### Task item
Return copies of the lines below that mention "QSLKEVIADQKRAFLEAAGDEEAADEMAETFSSLVDPAESRPLSEEDRELLTELIKENFAIAAKLLKEKNQ".

### Supplied information
=== Begin Enclosure ===
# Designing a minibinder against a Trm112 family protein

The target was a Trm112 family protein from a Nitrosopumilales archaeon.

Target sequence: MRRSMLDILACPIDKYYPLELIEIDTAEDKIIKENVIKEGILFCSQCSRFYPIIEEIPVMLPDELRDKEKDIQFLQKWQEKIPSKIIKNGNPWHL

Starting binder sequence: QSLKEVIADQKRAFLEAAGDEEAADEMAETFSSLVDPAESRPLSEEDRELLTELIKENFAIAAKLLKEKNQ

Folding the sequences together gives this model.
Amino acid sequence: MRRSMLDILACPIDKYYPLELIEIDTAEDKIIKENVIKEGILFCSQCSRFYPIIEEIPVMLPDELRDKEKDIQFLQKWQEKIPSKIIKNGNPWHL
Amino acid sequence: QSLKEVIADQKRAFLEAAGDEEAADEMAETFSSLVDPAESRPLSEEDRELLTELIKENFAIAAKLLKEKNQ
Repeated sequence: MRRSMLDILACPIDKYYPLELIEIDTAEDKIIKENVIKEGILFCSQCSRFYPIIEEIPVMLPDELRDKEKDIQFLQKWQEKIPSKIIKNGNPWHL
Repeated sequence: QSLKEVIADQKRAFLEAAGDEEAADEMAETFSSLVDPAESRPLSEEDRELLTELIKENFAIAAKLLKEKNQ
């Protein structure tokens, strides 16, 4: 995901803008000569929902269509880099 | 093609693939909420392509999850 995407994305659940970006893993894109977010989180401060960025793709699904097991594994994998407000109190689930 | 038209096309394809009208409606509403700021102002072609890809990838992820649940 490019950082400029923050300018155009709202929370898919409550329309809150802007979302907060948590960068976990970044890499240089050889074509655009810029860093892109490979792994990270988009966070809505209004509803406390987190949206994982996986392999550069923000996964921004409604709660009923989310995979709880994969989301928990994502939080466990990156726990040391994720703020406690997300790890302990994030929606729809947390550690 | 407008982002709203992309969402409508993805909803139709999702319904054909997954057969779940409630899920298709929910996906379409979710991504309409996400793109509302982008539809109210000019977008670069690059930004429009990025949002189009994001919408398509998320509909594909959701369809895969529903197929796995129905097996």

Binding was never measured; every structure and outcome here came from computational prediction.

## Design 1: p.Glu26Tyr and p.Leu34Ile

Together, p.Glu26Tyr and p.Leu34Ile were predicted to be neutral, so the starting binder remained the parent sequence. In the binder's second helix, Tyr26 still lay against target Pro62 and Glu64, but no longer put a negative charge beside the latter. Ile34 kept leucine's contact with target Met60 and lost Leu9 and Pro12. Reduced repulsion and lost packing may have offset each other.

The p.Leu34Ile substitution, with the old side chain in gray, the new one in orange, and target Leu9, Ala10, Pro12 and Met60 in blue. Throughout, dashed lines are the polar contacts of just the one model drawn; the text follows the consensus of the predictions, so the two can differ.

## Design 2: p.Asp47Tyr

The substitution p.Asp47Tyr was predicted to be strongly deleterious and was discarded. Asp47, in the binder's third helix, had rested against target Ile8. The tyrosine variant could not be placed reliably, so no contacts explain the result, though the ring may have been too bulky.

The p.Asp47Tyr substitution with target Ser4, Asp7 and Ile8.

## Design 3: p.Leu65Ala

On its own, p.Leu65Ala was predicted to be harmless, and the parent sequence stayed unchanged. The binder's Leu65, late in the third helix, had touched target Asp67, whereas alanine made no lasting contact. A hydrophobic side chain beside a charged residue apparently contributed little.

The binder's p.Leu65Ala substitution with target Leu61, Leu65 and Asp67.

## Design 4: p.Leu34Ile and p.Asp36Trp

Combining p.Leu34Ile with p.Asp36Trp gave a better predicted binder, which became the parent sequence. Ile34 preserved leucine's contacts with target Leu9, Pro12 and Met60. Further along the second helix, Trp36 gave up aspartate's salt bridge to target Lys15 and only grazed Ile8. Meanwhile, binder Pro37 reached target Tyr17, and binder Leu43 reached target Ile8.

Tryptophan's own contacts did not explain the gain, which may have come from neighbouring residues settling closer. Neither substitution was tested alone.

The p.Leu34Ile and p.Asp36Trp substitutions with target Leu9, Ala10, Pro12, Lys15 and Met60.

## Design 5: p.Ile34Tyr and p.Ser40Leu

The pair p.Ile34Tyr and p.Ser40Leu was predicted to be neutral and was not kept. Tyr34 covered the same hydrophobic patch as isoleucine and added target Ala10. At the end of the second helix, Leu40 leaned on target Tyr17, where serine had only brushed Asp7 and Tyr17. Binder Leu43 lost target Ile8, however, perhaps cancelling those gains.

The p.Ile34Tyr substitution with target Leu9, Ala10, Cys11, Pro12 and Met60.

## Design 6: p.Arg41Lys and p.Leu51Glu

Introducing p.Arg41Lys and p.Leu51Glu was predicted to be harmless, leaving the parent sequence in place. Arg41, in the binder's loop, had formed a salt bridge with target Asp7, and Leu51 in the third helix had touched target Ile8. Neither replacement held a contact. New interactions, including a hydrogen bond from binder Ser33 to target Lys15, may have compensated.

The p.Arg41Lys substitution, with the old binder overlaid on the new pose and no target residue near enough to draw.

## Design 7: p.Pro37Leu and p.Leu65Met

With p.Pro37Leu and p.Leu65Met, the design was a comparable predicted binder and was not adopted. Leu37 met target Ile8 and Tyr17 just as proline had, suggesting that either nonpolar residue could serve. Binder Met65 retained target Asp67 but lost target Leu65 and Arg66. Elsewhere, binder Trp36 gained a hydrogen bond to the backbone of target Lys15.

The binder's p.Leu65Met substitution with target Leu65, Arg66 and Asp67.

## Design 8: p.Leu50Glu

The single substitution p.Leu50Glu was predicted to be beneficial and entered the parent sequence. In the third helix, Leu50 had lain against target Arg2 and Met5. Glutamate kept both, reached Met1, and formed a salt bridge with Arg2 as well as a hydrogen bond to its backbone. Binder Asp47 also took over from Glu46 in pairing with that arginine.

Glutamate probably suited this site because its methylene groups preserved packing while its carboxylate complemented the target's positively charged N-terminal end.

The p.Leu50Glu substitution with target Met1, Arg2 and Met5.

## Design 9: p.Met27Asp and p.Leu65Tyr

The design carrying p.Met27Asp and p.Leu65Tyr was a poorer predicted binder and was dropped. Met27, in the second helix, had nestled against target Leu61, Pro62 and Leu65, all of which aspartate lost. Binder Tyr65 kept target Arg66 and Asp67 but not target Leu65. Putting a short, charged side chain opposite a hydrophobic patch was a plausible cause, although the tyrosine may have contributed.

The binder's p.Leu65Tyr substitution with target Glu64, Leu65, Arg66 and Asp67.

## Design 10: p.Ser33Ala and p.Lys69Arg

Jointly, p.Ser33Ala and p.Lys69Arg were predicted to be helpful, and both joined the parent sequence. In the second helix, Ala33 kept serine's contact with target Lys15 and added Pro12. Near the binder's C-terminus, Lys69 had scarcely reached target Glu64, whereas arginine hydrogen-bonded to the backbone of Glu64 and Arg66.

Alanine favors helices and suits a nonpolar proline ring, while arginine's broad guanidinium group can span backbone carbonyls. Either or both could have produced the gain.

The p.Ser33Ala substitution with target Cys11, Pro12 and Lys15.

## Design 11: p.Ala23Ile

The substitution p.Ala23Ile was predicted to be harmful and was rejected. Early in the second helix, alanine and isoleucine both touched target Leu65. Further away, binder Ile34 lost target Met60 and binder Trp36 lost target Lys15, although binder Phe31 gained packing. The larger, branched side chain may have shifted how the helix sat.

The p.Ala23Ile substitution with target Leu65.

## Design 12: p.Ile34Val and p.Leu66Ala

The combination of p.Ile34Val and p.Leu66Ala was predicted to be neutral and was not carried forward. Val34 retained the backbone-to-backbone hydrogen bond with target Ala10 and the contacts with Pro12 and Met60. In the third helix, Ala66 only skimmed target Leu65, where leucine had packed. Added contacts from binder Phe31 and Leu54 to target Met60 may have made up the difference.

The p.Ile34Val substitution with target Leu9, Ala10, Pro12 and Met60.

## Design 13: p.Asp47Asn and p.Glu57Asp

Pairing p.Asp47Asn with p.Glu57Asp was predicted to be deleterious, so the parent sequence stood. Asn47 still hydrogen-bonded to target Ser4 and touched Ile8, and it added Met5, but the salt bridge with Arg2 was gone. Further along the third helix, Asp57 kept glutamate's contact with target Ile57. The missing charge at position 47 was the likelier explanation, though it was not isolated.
=== End Enclosure ===
### Exercise answer
Starting binder sequence: QSLKEVIADQKRAFLEAAGDEEAADEMAETFSSLVDPAESRPLSEEDRELLTELIKENFAIAAKLLKEKNQ
Amino acid sequence: QSLKEVIADQKRAFLEAAGDEEAADEMAETFSSLVDPAESRPLSEEDRELLTELIKENFAIAAKLLKEKNQ
Repeated sequence: QSLKEVIADQKRAFLEAAGDEEAADEMAETFSSLVDPAESRPLSEEDRELLTELIKENFAIAAKLLKEKNQ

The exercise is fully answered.